セッション記号 S (固体地球科学) » S-GD 測地学

[S-GD02] 測地学一般・GGOS

2018年5月23日(水) 10:45 〜 12:15 ポスター会場 (幕張メッセ国際展示場 7ホール)

コンビーナ:松尾 功二(国土地理院)、横田 裕輔(海上保安庁海洋情報部)、若杉 貴浩(国土交通省国土地理院)

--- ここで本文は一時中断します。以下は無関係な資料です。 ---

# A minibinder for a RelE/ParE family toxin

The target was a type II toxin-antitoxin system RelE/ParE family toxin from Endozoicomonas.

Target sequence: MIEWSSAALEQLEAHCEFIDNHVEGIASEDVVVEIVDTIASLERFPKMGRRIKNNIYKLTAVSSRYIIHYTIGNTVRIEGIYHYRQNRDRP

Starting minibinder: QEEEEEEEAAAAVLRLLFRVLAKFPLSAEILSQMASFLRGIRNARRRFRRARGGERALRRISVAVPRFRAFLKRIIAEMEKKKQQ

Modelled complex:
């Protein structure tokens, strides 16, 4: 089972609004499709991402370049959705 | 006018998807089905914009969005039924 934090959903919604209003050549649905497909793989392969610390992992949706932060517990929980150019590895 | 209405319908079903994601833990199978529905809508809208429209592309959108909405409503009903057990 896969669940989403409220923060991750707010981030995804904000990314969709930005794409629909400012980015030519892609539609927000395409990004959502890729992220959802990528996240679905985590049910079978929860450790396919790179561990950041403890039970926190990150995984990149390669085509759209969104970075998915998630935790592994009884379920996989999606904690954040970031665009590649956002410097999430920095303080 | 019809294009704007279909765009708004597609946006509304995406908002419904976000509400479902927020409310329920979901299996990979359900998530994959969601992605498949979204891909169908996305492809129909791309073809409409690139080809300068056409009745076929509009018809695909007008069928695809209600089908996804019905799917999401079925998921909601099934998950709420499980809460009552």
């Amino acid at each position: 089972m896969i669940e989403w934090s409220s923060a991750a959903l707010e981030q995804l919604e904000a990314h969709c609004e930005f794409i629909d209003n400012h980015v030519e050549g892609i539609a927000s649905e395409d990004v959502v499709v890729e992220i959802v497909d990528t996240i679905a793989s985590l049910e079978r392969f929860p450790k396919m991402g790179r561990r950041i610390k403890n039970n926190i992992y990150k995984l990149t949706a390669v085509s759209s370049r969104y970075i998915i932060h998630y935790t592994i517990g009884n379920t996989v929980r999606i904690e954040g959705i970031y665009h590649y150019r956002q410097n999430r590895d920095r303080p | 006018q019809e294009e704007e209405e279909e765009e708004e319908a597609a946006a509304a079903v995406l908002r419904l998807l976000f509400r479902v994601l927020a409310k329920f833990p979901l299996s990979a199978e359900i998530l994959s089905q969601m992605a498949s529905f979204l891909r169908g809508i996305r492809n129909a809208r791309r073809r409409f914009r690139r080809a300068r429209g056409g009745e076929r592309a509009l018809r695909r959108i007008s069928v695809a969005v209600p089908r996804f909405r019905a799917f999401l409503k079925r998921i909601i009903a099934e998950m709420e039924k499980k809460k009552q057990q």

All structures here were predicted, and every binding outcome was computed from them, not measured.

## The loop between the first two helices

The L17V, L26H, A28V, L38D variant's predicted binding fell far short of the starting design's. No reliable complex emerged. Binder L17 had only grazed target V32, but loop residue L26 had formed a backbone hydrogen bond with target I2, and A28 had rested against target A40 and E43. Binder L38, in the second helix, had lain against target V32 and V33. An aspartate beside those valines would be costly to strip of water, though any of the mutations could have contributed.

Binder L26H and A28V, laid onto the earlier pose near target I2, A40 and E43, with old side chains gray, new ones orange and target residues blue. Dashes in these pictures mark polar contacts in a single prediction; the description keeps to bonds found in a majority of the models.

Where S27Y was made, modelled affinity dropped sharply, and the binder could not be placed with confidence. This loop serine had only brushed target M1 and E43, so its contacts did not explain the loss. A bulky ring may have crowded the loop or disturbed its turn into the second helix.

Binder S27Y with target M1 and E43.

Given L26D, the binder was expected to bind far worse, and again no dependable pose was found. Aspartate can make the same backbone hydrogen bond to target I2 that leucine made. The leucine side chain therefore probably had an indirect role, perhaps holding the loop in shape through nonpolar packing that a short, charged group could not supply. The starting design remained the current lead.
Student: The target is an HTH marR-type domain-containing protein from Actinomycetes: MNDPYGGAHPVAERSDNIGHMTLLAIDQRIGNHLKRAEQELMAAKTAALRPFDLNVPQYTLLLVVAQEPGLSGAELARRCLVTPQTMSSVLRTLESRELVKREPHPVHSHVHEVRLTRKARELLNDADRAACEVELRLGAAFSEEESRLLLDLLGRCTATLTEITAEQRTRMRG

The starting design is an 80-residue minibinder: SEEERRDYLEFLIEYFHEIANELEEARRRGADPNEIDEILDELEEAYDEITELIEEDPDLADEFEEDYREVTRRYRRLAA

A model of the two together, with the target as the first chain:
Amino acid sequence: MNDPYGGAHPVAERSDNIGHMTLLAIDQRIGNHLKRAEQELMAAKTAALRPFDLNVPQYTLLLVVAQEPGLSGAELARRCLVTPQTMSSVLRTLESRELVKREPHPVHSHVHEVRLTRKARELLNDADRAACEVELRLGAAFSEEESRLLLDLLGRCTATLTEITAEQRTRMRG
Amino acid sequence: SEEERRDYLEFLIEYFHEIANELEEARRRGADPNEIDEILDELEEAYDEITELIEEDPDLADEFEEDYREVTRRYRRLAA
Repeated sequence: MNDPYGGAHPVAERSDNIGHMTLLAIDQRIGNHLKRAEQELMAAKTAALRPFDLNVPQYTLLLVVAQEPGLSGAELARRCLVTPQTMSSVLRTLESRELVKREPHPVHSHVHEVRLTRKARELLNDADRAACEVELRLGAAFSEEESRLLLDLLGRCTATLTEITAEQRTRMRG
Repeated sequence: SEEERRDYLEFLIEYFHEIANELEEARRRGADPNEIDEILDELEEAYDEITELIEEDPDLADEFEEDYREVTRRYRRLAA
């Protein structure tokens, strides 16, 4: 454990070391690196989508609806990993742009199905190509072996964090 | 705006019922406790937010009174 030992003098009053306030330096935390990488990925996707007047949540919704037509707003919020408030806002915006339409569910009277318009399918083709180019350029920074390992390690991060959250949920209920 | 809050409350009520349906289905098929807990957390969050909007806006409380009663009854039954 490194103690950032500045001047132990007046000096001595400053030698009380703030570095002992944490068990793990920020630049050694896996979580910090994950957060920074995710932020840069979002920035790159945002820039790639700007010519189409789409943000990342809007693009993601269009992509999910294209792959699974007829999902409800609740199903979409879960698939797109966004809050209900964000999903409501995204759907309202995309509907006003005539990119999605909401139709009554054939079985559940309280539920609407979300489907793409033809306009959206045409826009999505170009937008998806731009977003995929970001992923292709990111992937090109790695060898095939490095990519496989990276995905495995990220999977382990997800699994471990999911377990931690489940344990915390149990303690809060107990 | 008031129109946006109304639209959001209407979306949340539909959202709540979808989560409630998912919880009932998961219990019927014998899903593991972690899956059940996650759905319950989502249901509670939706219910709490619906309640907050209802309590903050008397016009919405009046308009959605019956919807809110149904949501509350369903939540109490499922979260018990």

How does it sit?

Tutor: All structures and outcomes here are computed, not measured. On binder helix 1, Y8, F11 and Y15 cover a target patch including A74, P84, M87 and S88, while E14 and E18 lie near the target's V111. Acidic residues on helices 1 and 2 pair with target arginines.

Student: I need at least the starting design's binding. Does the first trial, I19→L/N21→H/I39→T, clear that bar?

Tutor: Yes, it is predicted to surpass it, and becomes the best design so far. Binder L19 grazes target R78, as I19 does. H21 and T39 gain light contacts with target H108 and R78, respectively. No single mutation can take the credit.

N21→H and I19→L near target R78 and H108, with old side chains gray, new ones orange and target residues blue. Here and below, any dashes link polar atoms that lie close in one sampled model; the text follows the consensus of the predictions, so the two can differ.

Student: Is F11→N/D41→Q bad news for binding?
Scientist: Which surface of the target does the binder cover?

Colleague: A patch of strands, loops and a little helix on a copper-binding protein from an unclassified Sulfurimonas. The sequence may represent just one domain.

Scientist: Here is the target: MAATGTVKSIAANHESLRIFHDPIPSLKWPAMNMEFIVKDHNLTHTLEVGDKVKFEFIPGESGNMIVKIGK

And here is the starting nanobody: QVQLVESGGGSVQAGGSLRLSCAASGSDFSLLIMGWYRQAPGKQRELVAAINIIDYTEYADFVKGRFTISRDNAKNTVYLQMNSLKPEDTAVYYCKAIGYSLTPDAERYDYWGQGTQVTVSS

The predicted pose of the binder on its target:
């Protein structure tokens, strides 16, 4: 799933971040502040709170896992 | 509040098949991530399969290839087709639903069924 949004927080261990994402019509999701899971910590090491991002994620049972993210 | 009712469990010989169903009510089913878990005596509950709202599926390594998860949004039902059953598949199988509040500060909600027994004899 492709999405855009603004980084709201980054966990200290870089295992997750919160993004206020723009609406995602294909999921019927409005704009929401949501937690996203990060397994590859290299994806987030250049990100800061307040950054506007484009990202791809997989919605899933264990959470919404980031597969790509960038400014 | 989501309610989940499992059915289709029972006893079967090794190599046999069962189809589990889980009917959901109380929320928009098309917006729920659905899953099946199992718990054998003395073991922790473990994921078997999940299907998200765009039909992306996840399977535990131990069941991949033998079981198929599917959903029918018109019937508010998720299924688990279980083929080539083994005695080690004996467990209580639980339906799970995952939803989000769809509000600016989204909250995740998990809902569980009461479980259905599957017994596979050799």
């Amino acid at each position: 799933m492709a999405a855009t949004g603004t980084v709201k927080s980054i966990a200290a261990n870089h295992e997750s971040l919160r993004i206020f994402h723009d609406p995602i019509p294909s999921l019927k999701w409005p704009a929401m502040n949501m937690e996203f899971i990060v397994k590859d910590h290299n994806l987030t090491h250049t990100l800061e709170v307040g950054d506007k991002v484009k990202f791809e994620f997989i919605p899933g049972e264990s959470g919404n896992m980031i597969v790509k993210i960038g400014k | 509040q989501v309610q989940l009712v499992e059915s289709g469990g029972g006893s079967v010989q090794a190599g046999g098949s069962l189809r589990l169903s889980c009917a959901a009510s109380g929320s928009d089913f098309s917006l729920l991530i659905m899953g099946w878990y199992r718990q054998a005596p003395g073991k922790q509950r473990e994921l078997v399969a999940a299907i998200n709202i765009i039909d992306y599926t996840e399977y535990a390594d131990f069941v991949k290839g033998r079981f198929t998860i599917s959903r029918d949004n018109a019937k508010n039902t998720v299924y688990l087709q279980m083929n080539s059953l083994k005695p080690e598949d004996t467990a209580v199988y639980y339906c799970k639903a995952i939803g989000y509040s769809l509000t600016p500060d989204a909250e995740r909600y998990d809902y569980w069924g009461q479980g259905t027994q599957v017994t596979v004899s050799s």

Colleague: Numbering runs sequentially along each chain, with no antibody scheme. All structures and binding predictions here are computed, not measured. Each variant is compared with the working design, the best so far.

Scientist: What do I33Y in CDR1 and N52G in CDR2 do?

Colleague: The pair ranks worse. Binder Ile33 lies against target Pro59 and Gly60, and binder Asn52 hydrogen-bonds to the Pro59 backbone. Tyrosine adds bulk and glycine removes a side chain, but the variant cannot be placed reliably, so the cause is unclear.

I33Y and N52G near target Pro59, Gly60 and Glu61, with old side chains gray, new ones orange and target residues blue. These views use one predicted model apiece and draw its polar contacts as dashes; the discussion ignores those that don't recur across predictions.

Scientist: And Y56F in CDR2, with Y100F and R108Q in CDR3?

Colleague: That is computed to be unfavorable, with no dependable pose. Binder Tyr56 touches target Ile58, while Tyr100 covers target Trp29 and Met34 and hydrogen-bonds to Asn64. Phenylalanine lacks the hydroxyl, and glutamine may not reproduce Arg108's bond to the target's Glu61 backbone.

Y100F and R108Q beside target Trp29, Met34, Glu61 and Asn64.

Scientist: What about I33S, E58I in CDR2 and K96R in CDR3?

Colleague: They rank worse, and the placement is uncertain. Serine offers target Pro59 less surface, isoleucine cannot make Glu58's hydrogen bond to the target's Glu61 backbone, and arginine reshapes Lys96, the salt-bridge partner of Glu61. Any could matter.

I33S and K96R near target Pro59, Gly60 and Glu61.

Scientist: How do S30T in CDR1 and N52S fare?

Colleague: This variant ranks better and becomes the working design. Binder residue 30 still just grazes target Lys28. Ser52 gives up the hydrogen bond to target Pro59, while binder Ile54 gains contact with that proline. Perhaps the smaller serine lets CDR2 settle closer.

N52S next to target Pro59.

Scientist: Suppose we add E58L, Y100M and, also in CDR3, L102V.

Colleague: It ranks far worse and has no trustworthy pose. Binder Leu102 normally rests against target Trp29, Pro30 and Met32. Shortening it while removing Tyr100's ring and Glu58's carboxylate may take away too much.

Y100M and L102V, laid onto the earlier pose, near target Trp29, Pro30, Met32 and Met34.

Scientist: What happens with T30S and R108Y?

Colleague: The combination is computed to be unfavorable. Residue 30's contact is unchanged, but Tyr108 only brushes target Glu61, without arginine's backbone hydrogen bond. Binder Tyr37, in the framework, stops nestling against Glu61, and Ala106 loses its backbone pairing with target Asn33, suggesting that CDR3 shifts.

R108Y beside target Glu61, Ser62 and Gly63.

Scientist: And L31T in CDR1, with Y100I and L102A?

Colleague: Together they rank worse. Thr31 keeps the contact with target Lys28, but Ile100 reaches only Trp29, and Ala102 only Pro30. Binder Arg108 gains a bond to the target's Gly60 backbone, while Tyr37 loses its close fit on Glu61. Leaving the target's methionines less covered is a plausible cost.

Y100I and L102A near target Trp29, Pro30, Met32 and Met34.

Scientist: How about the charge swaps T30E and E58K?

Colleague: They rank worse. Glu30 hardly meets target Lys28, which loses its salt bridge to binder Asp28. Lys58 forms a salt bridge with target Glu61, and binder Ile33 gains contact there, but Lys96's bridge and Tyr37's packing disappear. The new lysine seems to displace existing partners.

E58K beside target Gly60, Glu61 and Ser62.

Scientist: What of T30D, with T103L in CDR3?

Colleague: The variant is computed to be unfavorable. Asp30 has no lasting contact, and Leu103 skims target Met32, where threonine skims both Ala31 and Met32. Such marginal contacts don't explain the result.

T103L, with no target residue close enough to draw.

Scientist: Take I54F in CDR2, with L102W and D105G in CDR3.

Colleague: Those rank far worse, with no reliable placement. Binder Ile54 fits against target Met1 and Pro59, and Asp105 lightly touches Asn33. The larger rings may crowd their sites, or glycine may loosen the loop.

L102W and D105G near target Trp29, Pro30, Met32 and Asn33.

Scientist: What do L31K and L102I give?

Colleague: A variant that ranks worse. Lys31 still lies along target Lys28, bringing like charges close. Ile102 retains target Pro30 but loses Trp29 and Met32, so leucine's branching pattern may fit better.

[SGD02-P05] 小型GNSS観測装置の試作と評価

*Miyazaki Takayuki1 (1.国土交通省国土地理院)

キーワード:低価格GNSS

国土地理院は日本全国に約1300点のGNSS連続観測システム(GEONET)観測点を整備し,地震発生時にはGEONETの観測データから速やかに地殻変動量を算出して速報として発表し,変動量が著しい場合にはGEONET観測データから地震断層モデルを算出するなどしている.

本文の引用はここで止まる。